:: TASK DIRECTIONS ::
Count how many lines of the data below contain the string "models"; the reply should be that number alone.

Items from a data source:
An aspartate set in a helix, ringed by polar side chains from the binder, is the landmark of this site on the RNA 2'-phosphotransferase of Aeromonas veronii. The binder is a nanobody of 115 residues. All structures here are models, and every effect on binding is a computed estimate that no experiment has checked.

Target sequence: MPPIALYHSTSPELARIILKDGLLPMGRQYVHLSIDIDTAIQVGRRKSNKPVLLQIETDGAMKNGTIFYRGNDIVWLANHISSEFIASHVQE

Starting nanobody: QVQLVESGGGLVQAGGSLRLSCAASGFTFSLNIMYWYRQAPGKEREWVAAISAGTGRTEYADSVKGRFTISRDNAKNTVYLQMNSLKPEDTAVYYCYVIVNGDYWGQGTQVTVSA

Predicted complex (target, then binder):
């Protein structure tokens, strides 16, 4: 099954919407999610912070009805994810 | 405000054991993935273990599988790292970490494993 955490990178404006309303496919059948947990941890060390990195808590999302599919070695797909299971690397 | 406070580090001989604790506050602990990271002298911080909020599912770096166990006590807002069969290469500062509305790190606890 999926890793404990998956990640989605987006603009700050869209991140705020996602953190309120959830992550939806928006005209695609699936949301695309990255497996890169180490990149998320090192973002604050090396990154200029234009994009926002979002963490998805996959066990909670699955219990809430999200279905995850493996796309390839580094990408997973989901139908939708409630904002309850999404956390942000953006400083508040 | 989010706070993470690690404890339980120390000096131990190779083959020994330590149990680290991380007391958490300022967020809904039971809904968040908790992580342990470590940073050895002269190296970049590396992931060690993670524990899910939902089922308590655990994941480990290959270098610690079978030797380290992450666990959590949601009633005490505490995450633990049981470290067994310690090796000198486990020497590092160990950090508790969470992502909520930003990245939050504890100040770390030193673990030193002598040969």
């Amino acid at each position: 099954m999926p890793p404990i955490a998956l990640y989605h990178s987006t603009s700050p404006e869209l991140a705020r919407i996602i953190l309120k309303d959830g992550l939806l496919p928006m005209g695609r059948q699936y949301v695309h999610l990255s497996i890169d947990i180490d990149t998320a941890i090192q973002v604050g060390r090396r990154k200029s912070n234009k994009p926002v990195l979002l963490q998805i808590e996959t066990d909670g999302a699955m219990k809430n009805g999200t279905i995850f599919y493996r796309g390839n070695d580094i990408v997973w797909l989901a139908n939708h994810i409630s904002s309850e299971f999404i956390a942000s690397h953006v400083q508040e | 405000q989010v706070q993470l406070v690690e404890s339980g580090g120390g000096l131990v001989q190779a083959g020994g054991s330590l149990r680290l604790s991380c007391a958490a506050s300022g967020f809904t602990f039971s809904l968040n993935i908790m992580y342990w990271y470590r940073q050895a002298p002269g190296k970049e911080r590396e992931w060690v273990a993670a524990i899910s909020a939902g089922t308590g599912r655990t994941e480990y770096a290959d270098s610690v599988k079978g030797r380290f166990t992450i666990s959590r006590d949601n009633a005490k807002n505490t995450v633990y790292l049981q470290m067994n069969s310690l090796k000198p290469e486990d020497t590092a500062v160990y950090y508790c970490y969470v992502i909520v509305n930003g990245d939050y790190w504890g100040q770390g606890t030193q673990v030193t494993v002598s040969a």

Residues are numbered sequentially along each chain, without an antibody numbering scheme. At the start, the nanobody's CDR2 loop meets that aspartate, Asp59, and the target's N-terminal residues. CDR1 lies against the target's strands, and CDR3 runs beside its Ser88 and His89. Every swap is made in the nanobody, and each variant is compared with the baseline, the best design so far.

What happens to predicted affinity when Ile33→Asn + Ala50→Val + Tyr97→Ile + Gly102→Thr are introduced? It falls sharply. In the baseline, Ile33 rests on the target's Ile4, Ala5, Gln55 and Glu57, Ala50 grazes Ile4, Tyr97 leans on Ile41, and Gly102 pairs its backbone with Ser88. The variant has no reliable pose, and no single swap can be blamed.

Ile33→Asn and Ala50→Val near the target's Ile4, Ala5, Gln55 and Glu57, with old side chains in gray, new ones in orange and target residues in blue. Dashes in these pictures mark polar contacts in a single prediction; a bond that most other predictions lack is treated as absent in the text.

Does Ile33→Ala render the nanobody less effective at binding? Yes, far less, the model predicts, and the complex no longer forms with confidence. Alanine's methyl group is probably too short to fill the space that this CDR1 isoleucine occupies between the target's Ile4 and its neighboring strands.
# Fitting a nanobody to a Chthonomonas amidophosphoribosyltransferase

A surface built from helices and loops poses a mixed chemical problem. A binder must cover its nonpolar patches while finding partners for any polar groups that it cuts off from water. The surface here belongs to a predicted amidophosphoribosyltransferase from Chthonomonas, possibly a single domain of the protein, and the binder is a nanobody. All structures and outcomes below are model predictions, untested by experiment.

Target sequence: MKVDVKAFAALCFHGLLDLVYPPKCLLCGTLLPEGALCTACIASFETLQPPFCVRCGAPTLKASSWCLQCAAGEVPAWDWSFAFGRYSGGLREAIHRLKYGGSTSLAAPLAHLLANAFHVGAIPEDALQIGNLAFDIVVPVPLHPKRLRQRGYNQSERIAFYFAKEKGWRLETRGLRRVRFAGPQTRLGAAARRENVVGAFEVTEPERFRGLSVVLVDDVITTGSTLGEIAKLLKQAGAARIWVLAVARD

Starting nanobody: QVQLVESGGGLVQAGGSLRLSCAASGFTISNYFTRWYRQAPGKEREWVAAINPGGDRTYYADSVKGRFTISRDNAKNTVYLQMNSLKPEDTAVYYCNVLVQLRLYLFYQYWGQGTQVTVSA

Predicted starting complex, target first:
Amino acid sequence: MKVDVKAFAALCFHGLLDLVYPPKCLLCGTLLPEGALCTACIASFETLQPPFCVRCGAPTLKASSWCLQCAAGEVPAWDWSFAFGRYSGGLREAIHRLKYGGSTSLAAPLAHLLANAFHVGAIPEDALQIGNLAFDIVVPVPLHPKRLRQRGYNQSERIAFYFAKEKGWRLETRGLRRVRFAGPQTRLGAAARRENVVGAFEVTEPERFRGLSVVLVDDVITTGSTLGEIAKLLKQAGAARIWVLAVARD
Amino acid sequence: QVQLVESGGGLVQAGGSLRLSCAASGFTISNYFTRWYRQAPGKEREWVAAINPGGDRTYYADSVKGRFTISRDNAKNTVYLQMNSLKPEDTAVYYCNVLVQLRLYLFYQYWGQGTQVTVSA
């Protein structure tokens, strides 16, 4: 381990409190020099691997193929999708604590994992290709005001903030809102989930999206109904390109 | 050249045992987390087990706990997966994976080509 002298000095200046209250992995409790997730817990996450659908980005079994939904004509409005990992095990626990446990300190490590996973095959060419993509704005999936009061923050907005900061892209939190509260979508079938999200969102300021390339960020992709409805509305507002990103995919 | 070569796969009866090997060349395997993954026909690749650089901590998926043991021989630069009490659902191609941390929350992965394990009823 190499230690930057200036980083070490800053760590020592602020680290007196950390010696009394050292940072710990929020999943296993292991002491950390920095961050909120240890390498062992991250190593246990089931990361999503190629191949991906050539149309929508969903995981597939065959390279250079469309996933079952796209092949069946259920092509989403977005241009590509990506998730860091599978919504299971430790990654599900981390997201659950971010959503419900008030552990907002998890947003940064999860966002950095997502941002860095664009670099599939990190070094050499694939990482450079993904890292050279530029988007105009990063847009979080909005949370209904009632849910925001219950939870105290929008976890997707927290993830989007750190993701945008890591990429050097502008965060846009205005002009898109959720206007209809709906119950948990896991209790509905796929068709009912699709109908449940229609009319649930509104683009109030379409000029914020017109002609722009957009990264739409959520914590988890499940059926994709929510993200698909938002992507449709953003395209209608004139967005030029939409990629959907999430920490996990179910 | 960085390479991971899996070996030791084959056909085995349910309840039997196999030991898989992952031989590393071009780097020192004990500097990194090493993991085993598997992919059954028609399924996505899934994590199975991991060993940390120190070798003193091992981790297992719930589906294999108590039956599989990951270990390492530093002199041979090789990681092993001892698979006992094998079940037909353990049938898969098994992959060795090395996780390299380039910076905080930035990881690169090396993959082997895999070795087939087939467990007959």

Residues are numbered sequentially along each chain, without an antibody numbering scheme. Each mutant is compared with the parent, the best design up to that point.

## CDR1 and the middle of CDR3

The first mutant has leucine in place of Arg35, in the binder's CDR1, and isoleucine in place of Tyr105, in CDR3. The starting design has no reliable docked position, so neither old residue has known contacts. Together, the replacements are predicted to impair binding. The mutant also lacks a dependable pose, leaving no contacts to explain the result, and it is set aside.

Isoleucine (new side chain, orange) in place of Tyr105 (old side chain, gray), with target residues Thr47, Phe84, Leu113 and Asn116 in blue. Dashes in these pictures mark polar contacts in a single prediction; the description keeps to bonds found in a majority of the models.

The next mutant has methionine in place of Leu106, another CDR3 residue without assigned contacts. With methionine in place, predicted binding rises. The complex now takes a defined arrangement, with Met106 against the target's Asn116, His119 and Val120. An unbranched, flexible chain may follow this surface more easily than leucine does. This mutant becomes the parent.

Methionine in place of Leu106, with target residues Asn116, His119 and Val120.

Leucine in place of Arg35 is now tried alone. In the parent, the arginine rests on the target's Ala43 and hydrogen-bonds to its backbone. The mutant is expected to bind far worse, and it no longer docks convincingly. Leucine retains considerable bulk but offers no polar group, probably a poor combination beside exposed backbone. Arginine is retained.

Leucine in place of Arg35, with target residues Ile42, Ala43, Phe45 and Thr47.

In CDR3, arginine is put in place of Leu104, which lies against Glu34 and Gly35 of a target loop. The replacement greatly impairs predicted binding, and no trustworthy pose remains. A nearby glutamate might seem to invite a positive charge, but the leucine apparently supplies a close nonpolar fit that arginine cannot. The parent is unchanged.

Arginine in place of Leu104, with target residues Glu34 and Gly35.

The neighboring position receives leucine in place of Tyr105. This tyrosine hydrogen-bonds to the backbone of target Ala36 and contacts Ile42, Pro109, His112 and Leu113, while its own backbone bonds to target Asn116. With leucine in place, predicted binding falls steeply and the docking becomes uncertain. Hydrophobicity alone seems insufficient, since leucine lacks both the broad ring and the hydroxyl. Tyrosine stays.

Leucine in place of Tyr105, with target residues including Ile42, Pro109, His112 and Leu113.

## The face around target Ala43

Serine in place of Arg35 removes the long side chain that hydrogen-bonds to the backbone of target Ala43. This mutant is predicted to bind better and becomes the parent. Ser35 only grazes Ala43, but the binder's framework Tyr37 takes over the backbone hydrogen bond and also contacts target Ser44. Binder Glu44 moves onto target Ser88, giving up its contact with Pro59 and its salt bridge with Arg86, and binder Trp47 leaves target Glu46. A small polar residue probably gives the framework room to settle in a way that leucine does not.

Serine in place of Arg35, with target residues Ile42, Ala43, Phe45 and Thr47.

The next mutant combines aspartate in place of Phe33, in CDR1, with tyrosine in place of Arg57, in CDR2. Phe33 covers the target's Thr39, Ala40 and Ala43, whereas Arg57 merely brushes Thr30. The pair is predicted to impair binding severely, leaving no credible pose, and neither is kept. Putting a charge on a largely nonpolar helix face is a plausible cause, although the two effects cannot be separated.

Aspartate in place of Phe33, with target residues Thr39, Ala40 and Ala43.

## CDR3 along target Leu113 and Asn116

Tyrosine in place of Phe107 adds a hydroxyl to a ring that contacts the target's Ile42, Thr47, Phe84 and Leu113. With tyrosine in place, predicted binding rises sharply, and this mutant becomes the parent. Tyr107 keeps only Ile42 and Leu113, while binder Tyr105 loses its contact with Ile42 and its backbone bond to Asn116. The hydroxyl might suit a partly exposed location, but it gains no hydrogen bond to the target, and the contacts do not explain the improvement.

:: ANSWER AREA ::
2